Batman #40 turns out to be just more of Batman #39. That’s not really a bad thing. Bruce and Diana play off each other very well under Tom King. Selina does go through something of an arc regarding her feelings about Bruce and the impending marriage.
Oh, that thing that is teased at the end of #39? Yeah, it doesn’t happen. It was just a cheap cliffhanger, but I am glad it doesn’t go down like that. It doesn’t have much of a payoff either, even though they at least acknowledge it again at the end of this comic.
The problem with this just being more of #39 is that it doesn’t have much of a flow to it. It just meanders about as Bruce and Diana continue to fight demons and Selina accompanies the Gentle Man in his walkabout.
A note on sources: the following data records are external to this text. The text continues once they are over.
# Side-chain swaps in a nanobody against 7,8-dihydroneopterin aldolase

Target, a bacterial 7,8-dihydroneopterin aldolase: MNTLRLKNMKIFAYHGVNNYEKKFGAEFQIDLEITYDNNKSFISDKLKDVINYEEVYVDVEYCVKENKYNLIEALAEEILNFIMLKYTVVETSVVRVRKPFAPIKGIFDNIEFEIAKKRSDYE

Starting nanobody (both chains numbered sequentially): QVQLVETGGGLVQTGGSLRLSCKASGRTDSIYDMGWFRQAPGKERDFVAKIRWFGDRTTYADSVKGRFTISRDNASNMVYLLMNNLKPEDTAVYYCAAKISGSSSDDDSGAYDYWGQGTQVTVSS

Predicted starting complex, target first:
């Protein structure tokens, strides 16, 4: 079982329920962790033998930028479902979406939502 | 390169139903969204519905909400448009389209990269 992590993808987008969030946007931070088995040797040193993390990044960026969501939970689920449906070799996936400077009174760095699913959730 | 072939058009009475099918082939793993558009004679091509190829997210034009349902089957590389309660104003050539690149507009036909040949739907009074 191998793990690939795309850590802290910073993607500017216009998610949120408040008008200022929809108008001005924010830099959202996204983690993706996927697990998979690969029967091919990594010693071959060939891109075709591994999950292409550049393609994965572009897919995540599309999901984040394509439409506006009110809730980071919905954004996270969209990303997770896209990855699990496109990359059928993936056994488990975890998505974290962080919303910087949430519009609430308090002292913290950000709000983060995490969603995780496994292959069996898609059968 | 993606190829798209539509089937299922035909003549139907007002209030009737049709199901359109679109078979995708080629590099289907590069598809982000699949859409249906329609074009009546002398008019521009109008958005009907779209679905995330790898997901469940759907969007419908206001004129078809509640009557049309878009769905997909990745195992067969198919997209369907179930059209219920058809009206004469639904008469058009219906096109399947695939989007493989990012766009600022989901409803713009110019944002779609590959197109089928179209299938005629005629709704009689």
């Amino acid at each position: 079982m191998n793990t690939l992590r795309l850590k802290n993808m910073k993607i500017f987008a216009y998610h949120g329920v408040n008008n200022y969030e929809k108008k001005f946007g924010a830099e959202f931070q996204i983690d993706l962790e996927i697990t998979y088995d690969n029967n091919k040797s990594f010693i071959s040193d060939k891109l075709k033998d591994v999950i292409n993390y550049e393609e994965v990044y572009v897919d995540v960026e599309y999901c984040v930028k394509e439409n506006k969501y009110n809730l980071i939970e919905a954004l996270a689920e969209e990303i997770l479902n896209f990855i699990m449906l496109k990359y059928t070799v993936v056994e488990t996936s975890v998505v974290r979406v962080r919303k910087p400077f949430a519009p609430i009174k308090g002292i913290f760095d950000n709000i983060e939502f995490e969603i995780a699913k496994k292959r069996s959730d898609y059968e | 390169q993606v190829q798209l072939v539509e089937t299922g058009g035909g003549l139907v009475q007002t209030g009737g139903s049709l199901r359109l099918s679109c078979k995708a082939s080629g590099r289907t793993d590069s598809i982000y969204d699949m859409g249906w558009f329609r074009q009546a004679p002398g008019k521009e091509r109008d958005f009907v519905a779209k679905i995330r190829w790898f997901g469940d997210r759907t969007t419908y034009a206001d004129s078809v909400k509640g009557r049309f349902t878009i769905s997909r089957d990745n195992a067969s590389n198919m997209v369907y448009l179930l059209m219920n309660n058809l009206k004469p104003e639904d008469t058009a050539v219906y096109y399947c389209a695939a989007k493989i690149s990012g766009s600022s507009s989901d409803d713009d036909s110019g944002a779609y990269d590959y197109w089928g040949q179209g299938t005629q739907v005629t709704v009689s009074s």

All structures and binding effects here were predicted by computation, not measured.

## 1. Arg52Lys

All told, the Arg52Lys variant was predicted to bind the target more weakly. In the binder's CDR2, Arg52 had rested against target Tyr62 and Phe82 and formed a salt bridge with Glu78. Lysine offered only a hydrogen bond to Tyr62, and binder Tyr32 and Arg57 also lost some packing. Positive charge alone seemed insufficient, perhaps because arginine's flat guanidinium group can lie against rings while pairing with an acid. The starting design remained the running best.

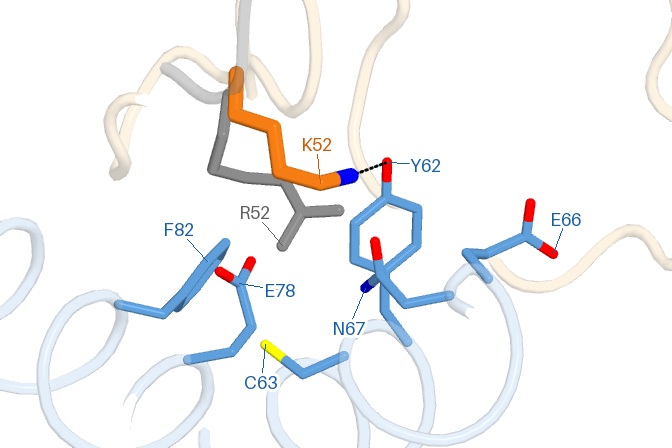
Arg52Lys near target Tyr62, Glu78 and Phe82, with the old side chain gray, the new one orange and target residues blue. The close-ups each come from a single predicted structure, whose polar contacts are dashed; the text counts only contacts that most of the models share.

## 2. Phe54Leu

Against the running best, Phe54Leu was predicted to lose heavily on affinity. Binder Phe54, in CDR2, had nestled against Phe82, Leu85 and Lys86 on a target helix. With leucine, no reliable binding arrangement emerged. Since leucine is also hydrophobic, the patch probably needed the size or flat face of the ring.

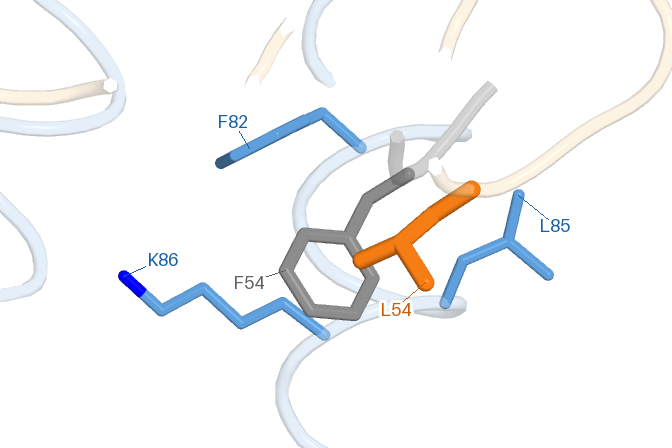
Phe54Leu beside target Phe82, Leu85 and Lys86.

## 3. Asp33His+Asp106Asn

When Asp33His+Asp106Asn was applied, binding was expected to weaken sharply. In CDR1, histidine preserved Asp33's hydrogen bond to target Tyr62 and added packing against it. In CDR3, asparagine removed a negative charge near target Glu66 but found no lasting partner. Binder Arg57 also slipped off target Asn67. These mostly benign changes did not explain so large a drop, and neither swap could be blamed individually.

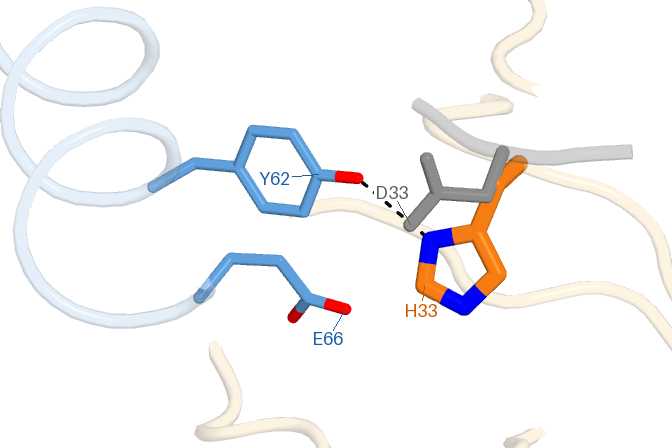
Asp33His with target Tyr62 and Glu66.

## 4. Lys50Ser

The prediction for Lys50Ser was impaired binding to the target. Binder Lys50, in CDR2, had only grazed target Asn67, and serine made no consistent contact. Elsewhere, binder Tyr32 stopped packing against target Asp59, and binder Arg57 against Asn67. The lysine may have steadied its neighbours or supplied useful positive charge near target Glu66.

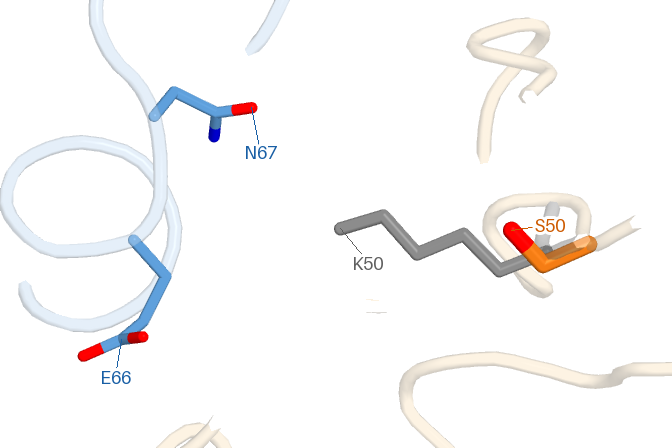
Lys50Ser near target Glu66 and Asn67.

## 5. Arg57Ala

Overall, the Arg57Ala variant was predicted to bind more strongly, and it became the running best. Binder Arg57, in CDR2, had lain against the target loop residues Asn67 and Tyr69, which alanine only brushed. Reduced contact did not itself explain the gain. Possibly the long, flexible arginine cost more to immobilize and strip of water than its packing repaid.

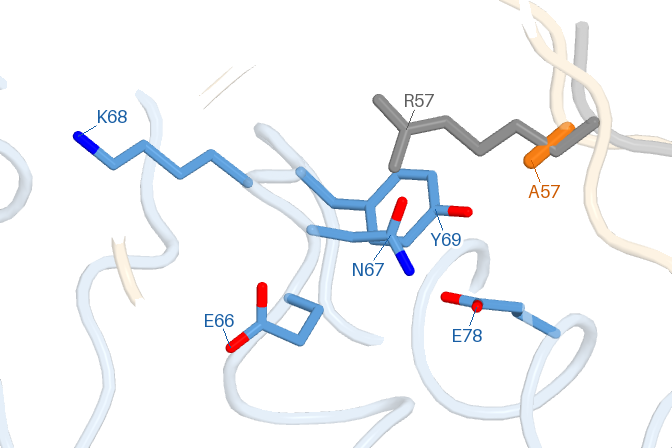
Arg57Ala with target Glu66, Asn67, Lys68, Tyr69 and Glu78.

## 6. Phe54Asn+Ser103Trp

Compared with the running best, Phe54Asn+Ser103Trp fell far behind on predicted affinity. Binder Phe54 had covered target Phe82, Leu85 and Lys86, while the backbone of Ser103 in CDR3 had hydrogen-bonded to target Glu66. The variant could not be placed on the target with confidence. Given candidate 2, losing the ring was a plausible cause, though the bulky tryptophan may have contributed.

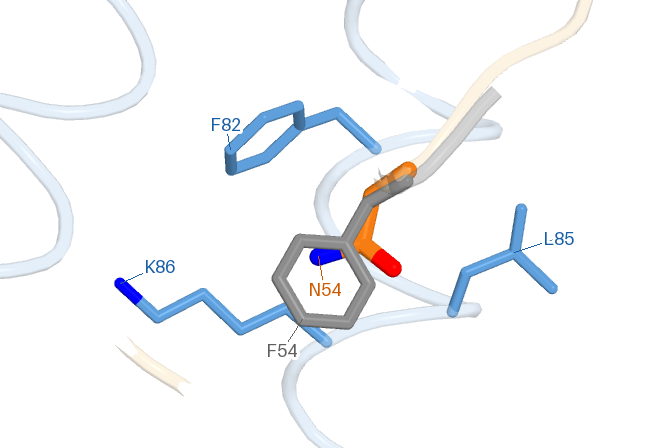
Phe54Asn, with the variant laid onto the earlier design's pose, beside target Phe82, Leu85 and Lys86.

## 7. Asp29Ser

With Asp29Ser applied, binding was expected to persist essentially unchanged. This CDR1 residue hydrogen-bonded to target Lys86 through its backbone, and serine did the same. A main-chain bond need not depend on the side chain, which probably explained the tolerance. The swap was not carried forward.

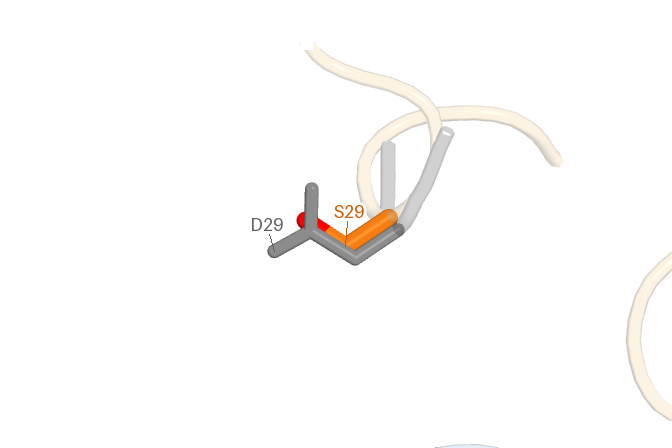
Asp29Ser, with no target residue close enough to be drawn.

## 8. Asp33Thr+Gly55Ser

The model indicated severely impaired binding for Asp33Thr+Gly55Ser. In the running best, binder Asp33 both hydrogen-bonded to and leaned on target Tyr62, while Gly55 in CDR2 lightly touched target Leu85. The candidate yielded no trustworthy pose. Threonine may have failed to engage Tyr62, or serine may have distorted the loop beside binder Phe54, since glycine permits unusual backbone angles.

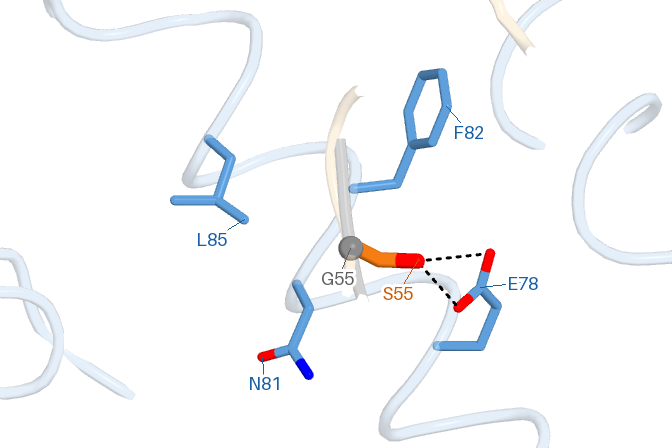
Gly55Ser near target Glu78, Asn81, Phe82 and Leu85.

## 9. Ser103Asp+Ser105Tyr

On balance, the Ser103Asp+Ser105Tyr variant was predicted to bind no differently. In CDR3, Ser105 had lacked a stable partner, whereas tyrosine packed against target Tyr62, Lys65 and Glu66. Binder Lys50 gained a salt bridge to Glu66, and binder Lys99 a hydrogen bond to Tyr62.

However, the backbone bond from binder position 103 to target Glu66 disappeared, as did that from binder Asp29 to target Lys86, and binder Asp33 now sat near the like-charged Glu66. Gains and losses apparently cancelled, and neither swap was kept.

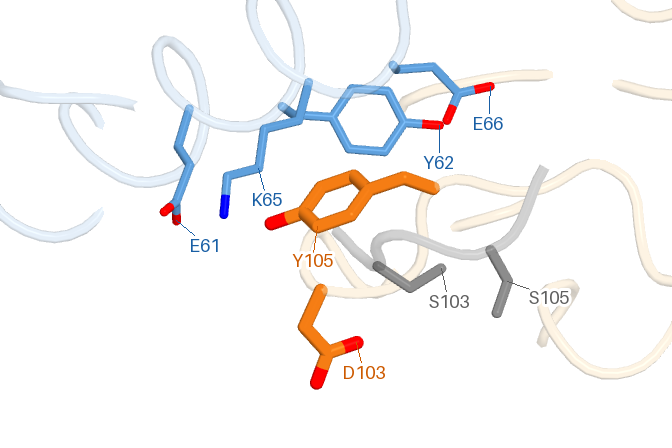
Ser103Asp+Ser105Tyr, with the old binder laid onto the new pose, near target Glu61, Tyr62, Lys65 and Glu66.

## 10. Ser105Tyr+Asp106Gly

Then the ending just sort of comes, and the comic ends.
It has its charms, but it’s not especially satisfying or tense. You never get the impression that Batman and Wonder Woman are in any particular danger. The demons are non-threats by the end.
Joelle Jones does carry some of the slack left by the directionless plot. Jones’ style isn’t especially line heavy, but a lot of detail is given with little marking. There are some truly gorgeous spreads of Batman and Wonder Woman too. Jordie Bellaire’s color art is great too, giving a lot of texture with the shade work.
Batman #40 has its story problems, but it saves itself with charming character interactions between the leads and excellent art form Jones and Bellaire. In the end, it still lands a recommendation. Check it out.